If you are a business owner, you may plan to apply for a loan through the Paycheck Protection Program (PPP) or the SBA’s Economic Injury Disaster Loans (EIDL) program.
These programs recently received hundreds of billions of dollars in new funding.
But while you focus on getting a loan, scammers can focus on you: hoping to trick you into giving them sensitive business information like your bank account numbers, your employees’ social security numbers, and even your money.
Here are some dos and don’ts to help you protect yourself from scammers when applying for a small business loan.
Don’t pay in advance for information. All information from the SBA is free of charge at sba.gov/coronavirus.
Don’t pay upfront for a government loan. You don’t have to pay upfront to get an SBA loan.
Don’t give your information to someone who’ll call you out of the blue, email you, or text you. The SBA does not make unsolicited calls to get information about you or your business, or to ask you to apply for a loan. The SBA will not send you any emails or text messages asking for sensitive information. If you get an email or text like this, delete it. It is a scam.
Don’t apply for a loan without checking with the lender.
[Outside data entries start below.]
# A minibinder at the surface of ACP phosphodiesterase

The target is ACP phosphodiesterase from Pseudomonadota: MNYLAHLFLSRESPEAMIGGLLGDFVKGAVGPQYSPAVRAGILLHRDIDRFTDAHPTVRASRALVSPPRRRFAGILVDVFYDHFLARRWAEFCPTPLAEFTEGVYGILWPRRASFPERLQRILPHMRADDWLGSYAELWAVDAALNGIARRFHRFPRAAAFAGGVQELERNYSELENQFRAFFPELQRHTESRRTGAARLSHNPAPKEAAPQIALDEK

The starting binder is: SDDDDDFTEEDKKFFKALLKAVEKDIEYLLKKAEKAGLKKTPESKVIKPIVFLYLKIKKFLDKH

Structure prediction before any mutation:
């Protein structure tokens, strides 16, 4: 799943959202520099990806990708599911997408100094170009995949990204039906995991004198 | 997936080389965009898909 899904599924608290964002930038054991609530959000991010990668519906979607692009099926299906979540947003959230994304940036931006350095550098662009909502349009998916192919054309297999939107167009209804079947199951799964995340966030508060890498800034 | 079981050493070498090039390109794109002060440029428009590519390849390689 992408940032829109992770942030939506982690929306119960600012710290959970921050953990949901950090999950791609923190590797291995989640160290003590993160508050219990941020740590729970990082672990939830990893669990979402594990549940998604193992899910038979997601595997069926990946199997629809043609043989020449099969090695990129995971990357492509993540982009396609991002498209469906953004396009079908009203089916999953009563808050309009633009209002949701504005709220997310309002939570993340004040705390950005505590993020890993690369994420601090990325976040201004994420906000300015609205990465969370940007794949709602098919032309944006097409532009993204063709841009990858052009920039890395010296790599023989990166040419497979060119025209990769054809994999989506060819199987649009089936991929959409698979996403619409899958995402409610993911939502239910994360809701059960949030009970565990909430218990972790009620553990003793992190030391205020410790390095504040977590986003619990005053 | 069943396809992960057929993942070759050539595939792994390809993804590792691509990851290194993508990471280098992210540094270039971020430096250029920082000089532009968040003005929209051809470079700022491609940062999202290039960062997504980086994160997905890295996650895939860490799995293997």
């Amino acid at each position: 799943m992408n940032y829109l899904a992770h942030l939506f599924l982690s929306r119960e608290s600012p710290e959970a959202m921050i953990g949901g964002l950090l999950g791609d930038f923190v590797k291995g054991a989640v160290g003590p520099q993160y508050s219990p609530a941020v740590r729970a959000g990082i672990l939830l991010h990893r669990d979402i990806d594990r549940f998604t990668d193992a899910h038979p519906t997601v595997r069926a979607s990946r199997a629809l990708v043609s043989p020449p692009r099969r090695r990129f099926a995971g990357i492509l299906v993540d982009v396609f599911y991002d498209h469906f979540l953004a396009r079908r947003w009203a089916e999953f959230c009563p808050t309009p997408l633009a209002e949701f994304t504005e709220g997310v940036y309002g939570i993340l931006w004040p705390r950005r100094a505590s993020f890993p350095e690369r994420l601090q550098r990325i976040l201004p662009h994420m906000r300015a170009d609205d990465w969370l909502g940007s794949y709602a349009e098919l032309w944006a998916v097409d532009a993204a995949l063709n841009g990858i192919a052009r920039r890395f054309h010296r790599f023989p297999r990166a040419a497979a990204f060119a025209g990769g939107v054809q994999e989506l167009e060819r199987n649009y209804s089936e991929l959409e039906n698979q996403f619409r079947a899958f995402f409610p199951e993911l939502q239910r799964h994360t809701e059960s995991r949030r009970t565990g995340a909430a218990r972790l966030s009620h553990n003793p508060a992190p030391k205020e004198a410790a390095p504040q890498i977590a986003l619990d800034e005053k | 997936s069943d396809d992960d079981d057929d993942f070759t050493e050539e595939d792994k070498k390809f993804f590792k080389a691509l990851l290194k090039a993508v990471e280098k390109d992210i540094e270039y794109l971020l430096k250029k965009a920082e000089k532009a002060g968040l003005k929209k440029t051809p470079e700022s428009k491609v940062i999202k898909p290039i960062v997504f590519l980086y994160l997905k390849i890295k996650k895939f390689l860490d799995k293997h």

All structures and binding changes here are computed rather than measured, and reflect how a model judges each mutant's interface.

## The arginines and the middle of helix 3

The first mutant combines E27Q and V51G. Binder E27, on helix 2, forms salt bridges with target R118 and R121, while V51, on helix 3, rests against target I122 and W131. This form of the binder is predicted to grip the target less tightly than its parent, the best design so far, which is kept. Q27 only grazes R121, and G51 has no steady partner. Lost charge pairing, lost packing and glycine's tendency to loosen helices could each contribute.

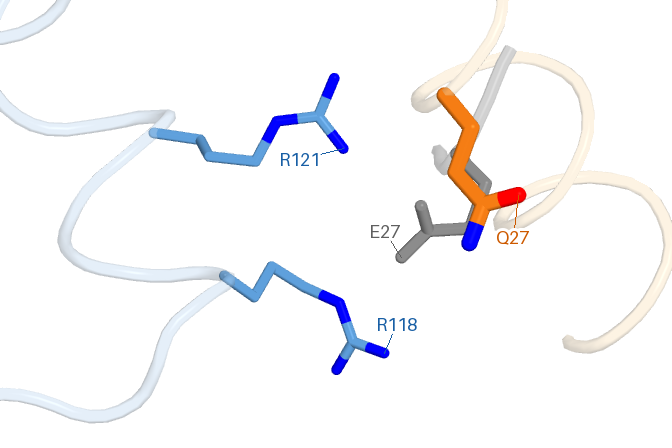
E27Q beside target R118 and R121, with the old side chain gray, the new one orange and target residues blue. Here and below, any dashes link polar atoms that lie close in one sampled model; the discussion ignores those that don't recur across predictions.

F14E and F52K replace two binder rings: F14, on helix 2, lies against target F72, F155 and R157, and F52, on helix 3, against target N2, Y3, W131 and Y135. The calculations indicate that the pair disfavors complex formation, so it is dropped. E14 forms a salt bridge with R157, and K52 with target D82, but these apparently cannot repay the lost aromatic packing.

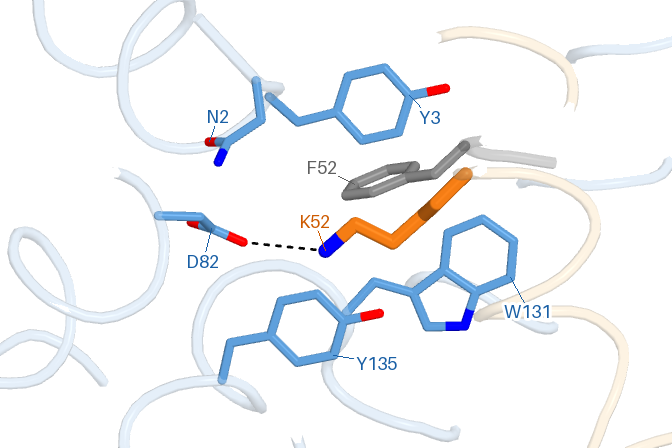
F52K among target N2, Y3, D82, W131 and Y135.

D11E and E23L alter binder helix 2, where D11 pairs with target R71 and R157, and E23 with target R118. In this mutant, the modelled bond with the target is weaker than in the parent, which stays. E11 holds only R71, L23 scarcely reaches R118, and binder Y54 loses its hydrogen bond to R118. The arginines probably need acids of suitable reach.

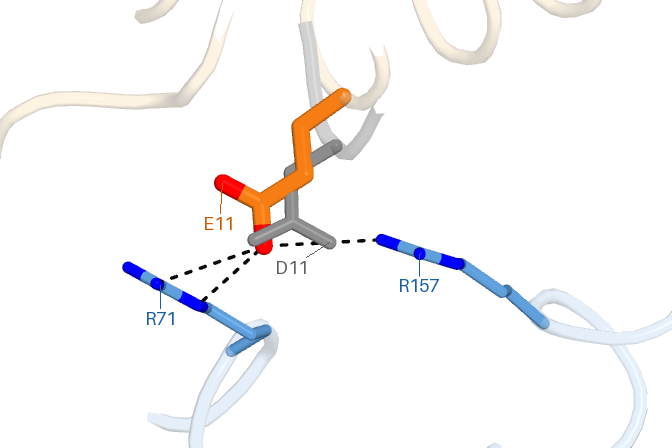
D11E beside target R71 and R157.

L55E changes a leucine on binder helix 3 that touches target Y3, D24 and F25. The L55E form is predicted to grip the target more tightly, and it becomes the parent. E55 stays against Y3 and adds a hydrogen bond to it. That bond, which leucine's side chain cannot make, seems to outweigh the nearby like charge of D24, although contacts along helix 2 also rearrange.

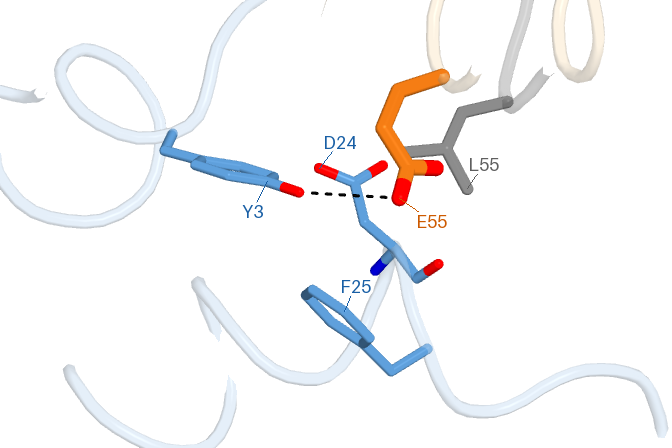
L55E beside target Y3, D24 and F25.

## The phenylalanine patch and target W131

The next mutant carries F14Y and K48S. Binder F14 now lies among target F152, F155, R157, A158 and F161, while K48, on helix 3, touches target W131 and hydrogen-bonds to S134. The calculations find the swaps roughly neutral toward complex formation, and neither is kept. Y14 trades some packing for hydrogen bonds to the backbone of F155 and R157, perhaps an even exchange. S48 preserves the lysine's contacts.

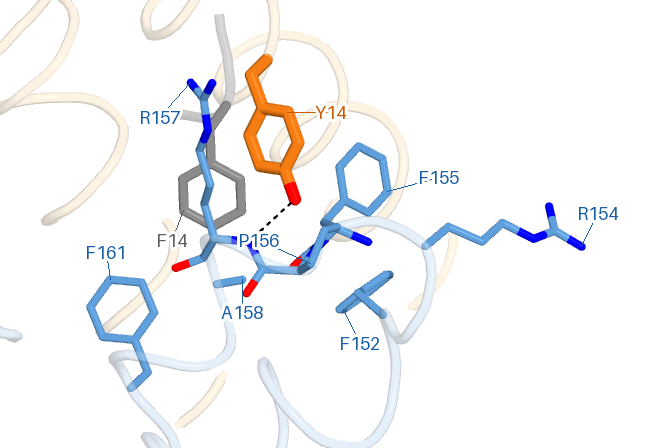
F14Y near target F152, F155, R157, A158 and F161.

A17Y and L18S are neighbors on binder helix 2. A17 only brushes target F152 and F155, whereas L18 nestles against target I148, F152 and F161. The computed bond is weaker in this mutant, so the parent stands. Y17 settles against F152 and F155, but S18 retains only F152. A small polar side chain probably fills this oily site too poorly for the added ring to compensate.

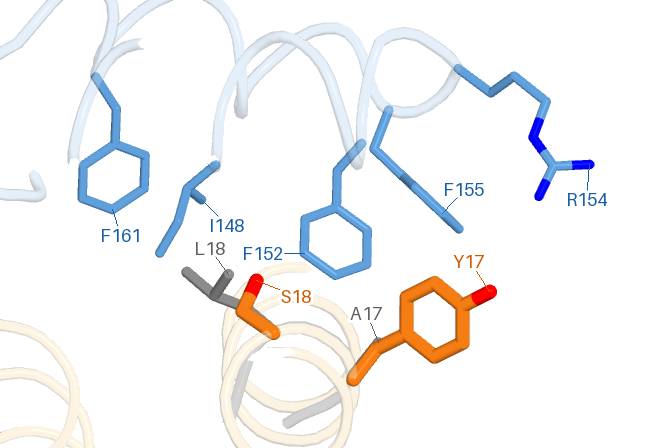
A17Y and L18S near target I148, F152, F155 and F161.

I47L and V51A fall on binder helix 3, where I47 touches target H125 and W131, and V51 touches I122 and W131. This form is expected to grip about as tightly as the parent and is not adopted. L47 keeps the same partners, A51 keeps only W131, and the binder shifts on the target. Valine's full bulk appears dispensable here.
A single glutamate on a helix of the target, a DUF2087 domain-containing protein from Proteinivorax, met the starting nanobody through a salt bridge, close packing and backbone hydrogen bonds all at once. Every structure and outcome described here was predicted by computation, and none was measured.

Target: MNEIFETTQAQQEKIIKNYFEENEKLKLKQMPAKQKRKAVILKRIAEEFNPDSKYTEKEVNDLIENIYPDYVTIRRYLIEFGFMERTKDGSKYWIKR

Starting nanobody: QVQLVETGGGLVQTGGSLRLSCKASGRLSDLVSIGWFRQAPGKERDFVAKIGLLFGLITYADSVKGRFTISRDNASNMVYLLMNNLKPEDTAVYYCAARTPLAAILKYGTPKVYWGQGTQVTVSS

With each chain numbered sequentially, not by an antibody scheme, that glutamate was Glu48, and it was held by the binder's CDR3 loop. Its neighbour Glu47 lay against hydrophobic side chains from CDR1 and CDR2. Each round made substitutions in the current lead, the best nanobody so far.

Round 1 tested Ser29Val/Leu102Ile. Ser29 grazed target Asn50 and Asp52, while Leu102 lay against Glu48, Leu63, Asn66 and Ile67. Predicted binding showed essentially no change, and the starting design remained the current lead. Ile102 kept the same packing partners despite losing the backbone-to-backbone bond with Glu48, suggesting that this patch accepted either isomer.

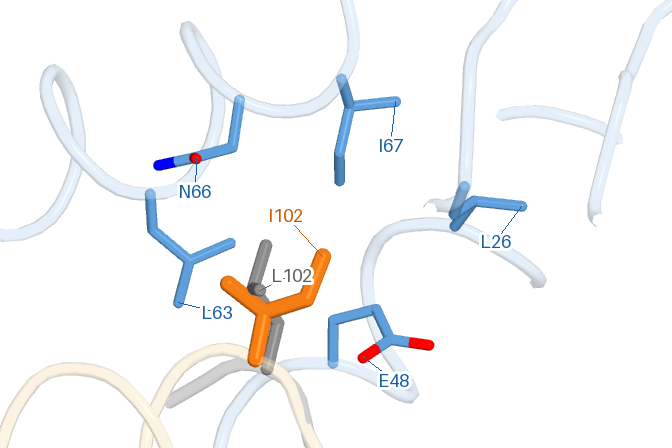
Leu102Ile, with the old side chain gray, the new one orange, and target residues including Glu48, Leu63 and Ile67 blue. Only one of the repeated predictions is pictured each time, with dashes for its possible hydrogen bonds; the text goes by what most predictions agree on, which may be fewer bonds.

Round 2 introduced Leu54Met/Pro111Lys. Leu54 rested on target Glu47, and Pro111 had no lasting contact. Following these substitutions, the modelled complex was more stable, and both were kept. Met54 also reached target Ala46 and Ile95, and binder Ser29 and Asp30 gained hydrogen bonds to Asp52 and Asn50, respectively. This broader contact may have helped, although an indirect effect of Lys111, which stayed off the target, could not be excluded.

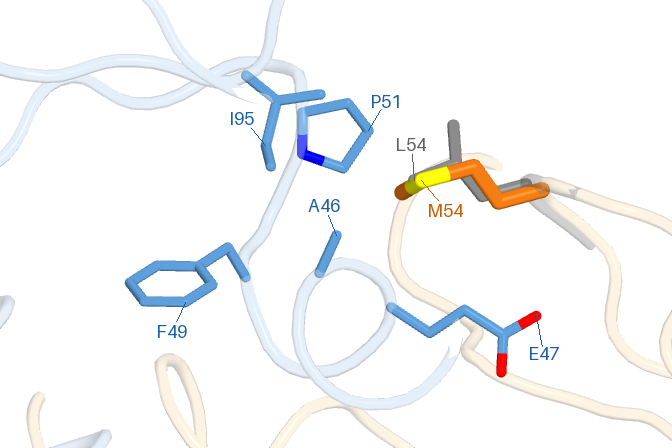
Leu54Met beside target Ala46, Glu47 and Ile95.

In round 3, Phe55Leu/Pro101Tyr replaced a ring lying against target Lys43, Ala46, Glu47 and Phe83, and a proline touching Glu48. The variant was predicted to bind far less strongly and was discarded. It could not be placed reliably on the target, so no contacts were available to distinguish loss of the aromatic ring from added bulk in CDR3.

Only lenders authorized by the SBA can provide PPP loans, and other loans may be available directly through the SBA. To find an SBA authorized lender near you, use this SBA tool.
Don’t click links or reply to emails or text messages from someone you don’t know. Clicking the links could download malware onto your computer or device, or become linked to a scammer or hacker.
Also, warn your employees about fake emails and fake calls. And if you or your employees discover fraud, report it to the Federal Trade Commission at ftc.gov/complaint.